Another source of uncleanness was death. A dead body and anyone who touched a dead body were unclean. When the woman touched Jesus’s robe for healing, he was, according to Mark, on his way to see Jairus’s daughter, despite the news that she had died.  He took her by the hand and told her to get up, and she did. 


In Luke 7, Jesus was walking and a funeral procession passed by.  He touched the open coffin, immediately becoming unclean, and told the young man in it to get up. Which he did.  


Jesus did not care that touching the dead person would make him unclean. His compassion for the living moved him to meet a need, and he did so.


No wonder that in the Acts of the Apostles, God taught Peter that no one is unclean through a vision and a visit to Gentiles (unclean). And Paul wrote in Romans 14:14, “Nothing is unclean of itself.”


It is unsurprising, given their religious law, that the people of Jesus’s time and culture distanced and diminished those identified as unclean and therefore unholy. What is surprising is that in our time and culture, and in our individual hearts, we also have people we consider unclean and unholy. I have people I wouldn’t touch with a ten-foot pole. Maybe you have some of those also. 


But what Jesus teaches us by example is that no one is actually an untouchable. Jesus also teaches us by his word that when we are moved with compassion, we need to reach out with loving, healing touch, whether literal or figurative.
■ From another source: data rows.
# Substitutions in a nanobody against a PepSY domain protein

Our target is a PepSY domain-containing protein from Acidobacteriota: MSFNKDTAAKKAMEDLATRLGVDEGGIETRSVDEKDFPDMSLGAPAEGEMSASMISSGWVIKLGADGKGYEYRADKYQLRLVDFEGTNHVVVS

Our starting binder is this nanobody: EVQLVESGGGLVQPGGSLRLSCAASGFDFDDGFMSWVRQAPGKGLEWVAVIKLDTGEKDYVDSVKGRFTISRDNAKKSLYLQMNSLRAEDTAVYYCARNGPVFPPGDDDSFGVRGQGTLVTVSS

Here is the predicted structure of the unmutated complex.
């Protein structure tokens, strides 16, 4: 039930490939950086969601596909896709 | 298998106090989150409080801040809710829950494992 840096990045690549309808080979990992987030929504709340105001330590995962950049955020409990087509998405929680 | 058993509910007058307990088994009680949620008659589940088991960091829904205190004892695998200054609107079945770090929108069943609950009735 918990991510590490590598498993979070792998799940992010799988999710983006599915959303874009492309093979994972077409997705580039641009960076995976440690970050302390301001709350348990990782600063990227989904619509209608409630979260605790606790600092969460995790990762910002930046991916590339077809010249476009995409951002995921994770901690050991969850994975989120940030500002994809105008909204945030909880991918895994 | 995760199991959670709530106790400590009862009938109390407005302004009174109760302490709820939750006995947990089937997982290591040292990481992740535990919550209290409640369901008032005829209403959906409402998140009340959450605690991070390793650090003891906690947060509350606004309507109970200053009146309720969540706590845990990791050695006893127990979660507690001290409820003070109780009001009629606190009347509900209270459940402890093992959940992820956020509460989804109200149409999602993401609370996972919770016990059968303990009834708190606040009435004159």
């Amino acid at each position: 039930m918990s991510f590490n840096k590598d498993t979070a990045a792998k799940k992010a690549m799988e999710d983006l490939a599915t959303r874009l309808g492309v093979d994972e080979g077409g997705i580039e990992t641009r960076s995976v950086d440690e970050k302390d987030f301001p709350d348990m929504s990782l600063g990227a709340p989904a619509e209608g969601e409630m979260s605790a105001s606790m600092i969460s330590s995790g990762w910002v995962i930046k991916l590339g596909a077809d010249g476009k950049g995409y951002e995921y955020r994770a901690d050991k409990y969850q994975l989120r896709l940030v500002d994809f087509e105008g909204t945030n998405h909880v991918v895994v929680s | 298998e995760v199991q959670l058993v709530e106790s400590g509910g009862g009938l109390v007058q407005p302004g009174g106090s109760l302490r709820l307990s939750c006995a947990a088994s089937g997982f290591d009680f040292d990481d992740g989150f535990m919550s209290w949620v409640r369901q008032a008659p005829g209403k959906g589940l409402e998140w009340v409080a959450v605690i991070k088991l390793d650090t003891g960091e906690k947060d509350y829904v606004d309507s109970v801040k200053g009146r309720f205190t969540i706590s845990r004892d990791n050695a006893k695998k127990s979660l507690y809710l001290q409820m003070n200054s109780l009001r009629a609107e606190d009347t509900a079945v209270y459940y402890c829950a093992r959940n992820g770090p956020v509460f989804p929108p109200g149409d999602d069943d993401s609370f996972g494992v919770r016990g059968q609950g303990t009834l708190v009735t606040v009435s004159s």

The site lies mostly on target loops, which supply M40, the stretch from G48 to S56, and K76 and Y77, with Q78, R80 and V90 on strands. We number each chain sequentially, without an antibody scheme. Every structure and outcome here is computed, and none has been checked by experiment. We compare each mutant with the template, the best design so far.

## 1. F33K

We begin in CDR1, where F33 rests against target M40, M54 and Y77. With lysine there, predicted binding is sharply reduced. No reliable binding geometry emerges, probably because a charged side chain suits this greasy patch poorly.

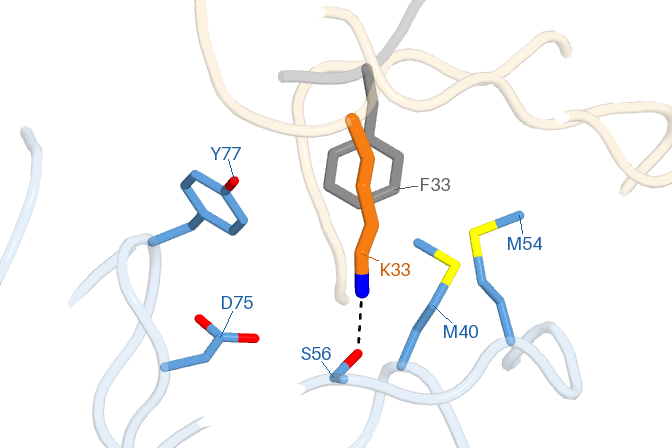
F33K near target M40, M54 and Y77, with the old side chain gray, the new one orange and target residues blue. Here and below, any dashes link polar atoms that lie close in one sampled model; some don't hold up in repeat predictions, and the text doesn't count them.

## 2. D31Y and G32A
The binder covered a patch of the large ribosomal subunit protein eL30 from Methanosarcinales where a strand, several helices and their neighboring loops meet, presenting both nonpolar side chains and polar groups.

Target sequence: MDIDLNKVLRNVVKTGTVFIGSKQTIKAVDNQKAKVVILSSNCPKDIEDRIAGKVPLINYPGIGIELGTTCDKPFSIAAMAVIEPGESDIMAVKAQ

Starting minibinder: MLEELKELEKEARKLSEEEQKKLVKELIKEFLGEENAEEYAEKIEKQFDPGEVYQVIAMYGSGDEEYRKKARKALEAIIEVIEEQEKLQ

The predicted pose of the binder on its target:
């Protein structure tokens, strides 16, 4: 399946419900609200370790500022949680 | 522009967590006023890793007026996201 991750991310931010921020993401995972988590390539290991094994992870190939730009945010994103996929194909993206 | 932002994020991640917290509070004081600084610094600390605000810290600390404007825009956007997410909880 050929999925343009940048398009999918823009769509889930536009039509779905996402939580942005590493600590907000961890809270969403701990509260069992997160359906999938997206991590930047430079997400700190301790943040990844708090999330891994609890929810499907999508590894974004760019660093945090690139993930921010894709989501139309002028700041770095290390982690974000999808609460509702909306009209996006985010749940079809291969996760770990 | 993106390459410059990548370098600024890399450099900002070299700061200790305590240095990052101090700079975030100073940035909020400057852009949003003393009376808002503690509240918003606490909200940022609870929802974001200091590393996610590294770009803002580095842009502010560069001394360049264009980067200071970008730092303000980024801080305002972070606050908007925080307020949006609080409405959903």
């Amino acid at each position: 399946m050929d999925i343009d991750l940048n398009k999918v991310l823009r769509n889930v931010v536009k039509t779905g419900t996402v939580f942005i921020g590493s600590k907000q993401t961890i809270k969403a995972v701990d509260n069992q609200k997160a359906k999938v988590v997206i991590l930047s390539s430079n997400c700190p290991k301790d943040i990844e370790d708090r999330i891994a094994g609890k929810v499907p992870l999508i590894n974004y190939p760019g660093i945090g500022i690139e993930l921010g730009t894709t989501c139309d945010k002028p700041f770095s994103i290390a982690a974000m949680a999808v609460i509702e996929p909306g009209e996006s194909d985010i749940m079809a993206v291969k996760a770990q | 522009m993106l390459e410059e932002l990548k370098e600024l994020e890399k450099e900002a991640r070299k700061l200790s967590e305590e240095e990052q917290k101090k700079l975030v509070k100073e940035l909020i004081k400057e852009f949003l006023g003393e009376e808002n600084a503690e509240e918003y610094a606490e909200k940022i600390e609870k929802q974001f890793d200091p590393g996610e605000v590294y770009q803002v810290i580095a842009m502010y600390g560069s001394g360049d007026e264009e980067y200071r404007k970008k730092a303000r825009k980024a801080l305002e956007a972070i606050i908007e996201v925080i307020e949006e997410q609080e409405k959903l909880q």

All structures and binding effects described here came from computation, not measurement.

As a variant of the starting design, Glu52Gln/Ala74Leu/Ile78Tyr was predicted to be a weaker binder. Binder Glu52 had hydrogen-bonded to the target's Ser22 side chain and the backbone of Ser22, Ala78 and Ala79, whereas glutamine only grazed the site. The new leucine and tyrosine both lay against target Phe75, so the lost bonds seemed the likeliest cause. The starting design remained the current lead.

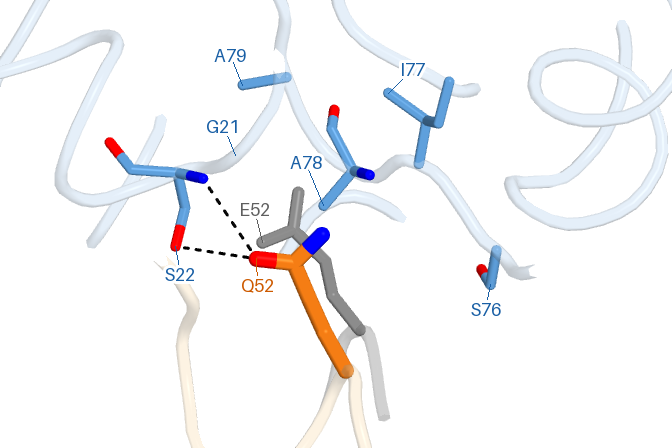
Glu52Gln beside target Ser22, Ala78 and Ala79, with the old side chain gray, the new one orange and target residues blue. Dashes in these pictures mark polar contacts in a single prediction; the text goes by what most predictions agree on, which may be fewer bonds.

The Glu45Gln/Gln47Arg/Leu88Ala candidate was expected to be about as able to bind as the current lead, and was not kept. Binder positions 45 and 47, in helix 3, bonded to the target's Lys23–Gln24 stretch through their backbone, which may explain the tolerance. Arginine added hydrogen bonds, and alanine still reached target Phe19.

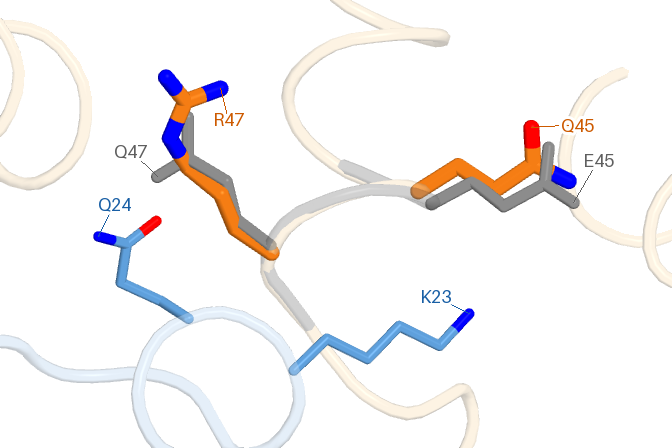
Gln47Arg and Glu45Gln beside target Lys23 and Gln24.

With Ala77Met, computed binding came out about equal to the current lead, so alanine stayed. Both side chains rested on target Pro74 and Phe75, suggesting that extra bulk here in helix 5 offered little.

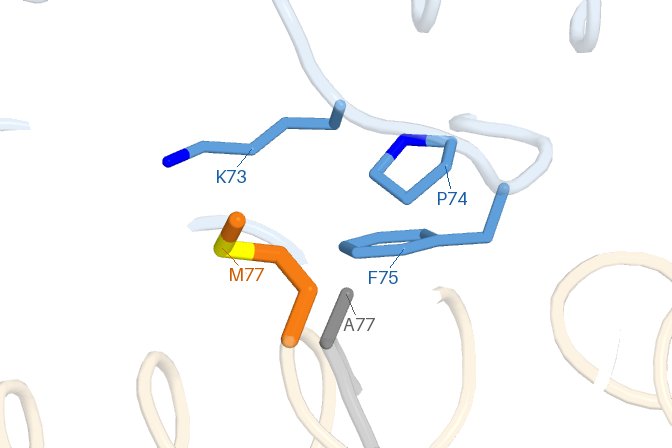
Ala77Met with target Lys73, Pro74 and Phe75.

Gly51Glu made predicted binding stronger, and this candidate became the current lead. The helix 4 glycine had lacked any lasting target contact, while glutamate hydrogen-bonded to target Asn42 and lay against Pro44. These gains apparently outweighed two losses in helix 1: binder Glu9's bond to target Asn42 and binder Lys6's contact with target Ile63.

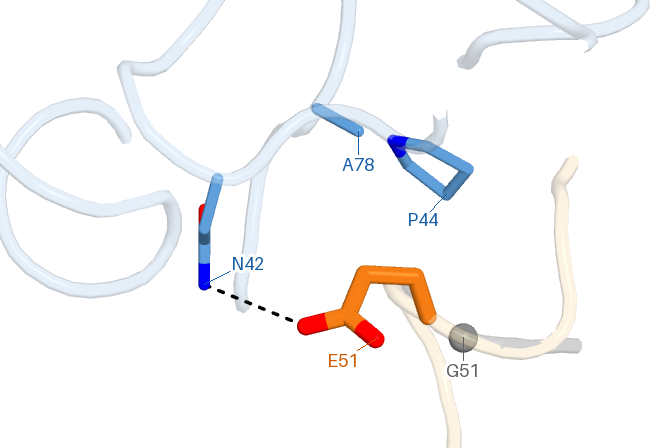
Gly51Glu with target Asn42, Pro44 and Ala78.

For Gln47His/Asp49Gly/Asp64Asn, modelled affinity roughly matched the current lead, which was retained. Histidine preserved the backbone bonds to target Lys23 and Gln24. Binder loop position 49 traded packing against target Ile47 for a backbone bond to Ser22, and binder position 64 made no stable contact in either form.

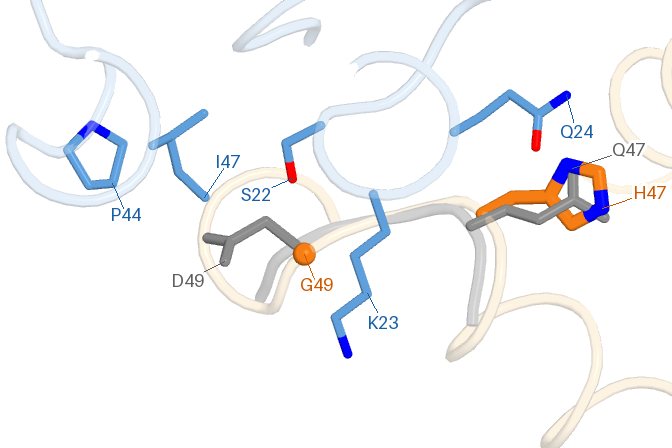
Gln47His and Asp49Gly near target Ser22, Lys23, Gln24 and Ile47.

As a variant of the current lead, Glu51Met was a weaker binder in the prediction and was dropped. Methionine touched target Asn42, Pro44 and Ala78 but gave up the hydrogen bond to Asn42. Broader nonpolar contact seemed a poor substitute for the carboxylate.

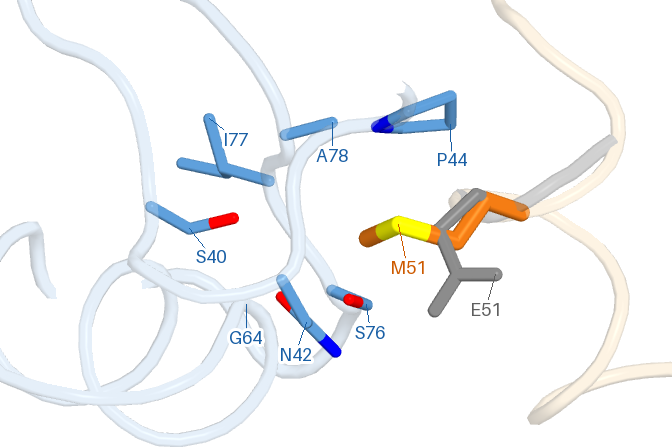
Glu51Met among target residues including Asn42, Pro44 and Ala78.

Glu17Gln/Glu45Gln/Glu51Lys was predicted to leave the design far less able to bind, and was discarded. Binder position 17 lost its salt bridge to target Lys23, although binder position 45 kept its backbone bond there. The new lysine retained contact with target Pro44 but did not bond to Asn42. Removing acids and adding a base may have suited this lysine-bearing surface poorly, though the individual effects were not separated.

We feed the hungry, visit the imprisoned, give water to the thirsty, clothe the ragged and naked, set the captives free, and do even more good together than Jesus was able to do in his short life. Jesus takes all those loving actions as done to him. 


And, just to get real personal, sometimes we have parts of ourselves we despise and consider “untouchable”—we want to partition it off from the rest of our selves and isolate it outside the camp, so to speak.  But what would Jesus do with that aspect, that part of who we are?  Wouldn’t Jesus reach out a hand to stop the bleeding, to give life, to make whole? Could we be similarly compassionate to ourselves?


I think in Jesus we can see someone wholly at peace with himself and with God, and the result of that is that he does not need to hate or fear anyone else. All he really complains about in other people is their unwillingness to admit who they really are, and when they do admit it, he meets them with compassion.